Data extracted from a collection

◇ ◇ ◇ ◇ ◇ ◇ ◇

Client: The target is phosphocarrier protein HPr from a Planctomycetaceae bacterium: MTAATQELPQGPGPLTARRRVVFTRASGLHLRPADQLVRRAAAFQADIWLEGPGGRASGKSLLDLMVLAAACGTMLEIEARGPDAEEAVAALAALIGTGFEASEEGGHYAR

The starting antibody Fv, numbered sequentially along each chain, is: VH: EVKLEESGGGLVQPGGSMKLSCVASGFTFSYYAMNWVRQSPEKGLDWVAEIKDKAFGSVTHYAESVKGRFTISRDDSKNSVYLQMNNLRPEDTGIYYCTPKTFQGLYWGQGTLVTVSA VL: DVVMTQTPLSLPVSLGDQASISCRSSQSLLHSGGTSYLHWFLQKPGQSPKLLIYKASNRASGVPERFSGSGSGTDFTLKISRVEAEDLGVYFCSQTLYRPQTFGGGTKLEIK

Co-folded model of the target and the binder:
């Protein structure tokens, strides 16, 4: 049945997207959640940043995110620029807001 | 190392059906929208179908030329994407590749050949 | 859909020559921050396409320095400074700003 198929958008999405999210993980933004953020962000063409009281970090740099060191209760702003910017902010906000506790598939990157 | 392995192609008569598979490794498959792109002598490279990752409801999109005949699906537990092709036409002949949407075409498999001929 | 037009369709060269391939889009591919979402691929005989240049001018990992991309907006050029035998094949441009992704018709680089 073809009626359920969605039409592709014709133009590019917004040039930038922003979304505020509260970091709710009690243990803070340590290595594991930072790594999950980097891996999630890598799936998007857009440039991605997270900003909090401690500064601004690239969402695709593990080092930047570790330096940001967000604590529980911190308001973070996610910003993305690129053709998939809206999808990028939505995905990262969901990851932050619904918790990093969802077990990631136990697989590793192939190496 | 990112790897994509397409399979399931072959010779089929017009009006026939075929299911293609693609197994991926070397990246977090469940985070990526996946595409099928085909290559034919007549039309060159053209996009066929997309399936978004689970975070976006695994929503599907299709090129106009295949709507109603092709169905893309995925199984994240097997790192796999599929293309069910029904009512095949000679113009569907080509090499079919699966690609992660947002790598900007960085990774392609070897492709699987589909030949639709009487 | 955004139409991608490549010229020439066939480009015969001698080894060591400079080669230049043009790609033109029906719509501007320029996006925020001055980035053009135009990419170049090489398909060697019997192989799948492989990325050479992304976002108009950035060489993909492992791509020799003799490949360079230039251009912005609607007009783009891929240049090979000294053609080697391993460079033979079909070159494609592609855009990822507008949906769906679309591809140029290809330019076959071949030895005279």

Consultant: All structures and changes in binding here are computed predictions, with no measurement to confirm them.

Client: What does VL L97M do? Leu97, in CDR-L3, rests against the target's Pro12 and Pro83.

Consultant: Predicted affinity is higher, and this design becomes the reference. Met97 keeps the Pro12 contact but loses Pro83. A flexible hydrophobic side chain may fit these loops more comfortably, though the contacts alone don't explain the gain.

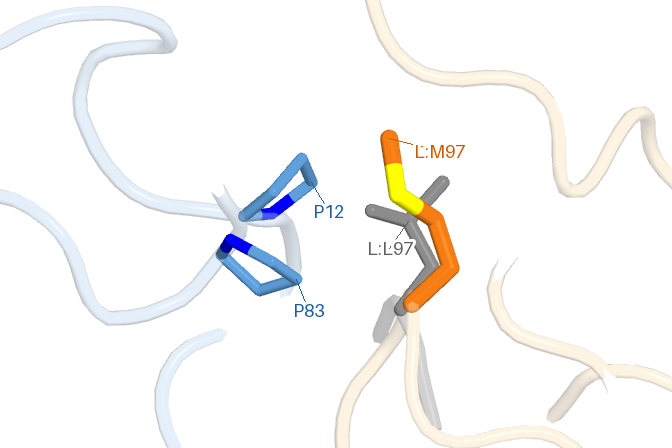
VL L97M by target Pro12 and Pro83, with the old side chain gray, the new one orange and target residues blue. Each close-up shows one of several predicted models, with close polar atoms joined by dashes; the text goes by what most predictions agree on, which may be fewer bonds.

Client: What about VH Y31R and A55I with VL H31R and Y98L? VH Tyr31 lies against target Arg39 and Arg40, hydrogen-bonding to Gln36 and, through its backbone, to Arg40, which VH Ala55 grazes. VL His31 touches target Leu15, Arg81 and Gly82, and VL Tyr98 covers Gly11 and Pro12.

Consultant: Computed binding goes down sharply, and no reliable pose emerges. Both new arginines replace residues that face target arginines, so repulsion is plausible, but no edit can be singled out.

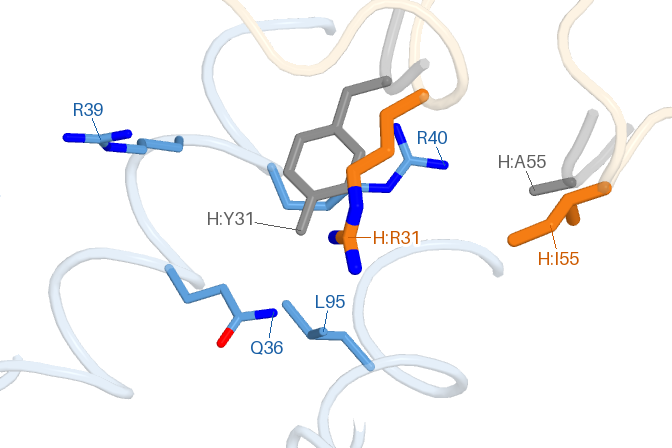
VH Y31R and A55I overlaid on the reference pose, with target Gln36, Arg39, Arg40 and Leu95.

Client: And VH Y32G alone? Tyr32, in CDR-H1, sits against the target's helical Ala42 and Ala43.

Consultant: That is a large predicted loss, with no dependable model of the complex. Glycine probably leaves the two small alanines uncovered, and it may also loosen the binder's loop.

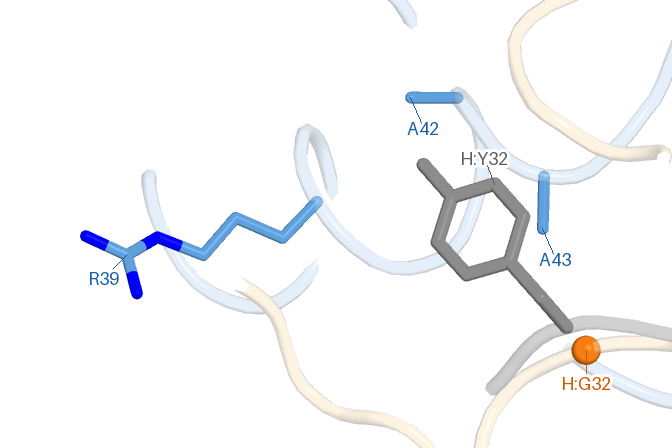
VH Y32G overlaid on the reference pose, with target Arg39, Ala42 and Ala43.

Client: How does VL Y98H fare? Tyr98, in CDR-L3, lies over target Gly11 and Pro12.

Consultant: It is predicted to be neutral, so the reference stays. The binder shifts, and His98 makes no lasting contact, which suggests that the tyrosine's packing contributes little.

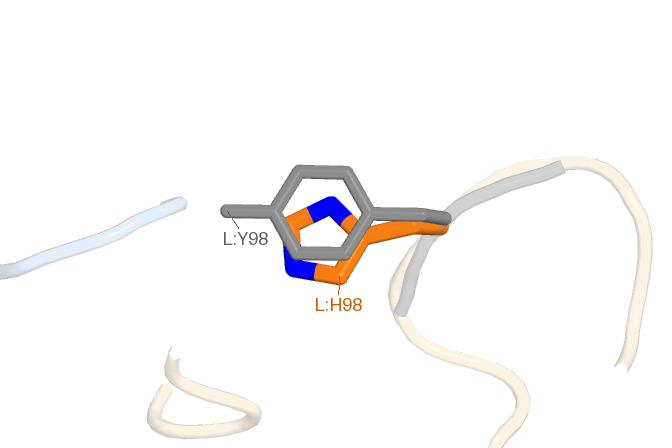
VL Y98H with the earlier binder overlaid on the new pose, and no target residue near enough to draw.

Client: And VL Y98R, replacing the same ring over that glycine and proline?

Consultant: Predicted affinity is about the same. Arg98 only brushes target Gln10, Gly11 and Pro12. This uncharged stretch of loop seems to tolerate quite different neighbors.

◇ ◇ ◇ ◇ ◇ ◇ ◇

> BRIEF
All the lines above should be reproduced exactly, and none of the pictures.

> RESULT
Client: The target is phosphocarrier protein HPr from a Planctomycetaceae bacterium: MTAATQELPQGPGPLTARRRVVFTRASGLHLRPADQLVRRAAAFQADIWLEGPGGRASGKSLLDLMVLAAACGTMLEIEARGPDAEEAVAALAALIGTGFEASEEGGHYAR

The starting antibody Fv, numbered sequentially along each chain, is: VH: EVKLEESGGGLVQPGGSMKLSCVASGFTFSYYAMNWVRQSPEKGLDWVAEIKDKAFGSVTHYAESVKGRFTISRDDSKNSVYLQMNNLRPEDTGIYYCTPKTFQGLYWGQGTLVTVSA VL: DVVMTQTPLSLPVSLGDQASISCRSSQSLLHSGGTSYLHWFLQKPGQSPKLLIYKASNRASGVPERFSGSGSGTDFTLKISRVEAEDLGVYFCSQTLYRPQTFGGGTKLEIK

Co-folded model of the target and the binder:
């Protein structure tokens, strides 16, 4: 049945997207959640940043995110620029807001 | 190392059906929208179908030329994407590749050949 | 859909020559921050396409320095400074700003 198929958008999405999210993980933004953020962000063409009281970090740099060191209760702003910017902010906000506790598939990157 | 392995192609008569598979490794498959792109002598490279990752409801999109005949699906537990092709036409002949949407075409498999001929 | 037009369709060269391939889009591919979402691929005989240049001018990992991309907006050029035998094949441009992704018709680089 073809009626359920969605039409592709014709133009590019917004040039930038922003979304505020509260970091709710009690243990803070340590290595594991930072790594999950980097891996999630890598799936998007857009440039991605997270900003909090401690500064601004690239969402695709593990080092930047570790330096940001967000604590529980911190308001973070996610910003993305690129053709998939809206999808990028939505995905990262969901990851932050619904918790990093969802077990990631136990697989590793192939190496 | 990112790897994509397409399979399931072959010779089929017009009006026939075929299911293609693609197994991926070397990246977090469940985070990526996946595409099928085909290559034919007549039309060159053209996009066929997309399936978004689970975070976006695994929503599907299709090129106009295949709507109603092709169905893309995925199984994240097997790192796999599929293309069910029904009512095949000679113009569907080509090499079919699966690609992660947002790598900007960085990774392609070897492709699987589909030949639709009487 | 955004139409991608490549010229020439066939480009015969001698080894060591400079080669230049043009790609033109029906719509501007320029996006925020001055980035053009135009990419170049090489398909060697019997192989799948492989990325050479992304976002108009950035060489993909492992791509020799003799490949360079230039251009912005609607007009783009891929240049090979000294053609080697391993460079033979079909070159494609592609855009990822507008949906769906679309591809140029290809330019076959071949030895005279």

Consultant: All structures and changes in binding here are computed predictions, with no measurement to confirm them.

Client: What does VL L97M do? Leu97, in CDR-L3, rests against the target's Pro12 and Pro83.

Consultant: Predicted affinity is higher, and this design becomes the reference. Met97 keeps the Pro12 contact but loses Pro83. A flexible hydrophobic side chain may fit these loops more comfortably, though the contacts alone don't explain the gain.

VL L97M by target Pro12 and Pro83, with the old side chain gray, the new one orange and target residues blue. Each close-up shows one of several predicted models, with close polar atoms joined by dashes; the text goes by what most predictions agree on, which may be fewer bonds.

Client: What about VH Y31R and A55I with VL H31R and Y98L? VH Tyr31 lies against target Arg39 and Arg40, hydrogen-bonding to Gln36 and, through its backbone, to Arg40, which VH Ala55 grazes. VL His31 touches target Leu15, Arg81 and Gly82, and VL Tyr98 covers Gly11 and Pro12.

Consultant: Computed binding goes down sharply, and no reliable pose emerges. Both new arginines replace residues that face target arginines, so repulsion is plausible, but no edit can be singled out.

VH Y31R and A55I overlaid on the reference pose, with target Gln36, Arg39, Arg40 and Leu95.

Client: And VH Y32G alone? Tyr32, in CDR-H1, sits against the target's helical Ala42 and Ala43.

Consultant: That is a large predicted loss, with no dependable model of the complex. Glycine probably leaves the two small alanines uncovered, and it may also loosen the binder's loop.

VH Y32G overlaid on the reference pose, with target Arg39, Ala42 and Ala43.

Client: How does VL Y98H fare? Tyr98, in CDR-L3, lies over target Gly11 and Pro12.

Consultant: It is predicted to be neutral, so the reference stays. The binder shifts, and His98 makes no lasting contact, which suggests that the tyrosine's packing contributes little.

VL Y98H with the earlier binder overlaid on the new pose, and no target residue near enough to draw.

Client: And VL Y98R, replacing the same ring over that glycine and proline?

Consultant: Predicted affinity is about the same. Arg98 only brushes target Gln10, Gly11 and Pro12. This uncharged stretch of loop seems to tolerate quite different neighbors.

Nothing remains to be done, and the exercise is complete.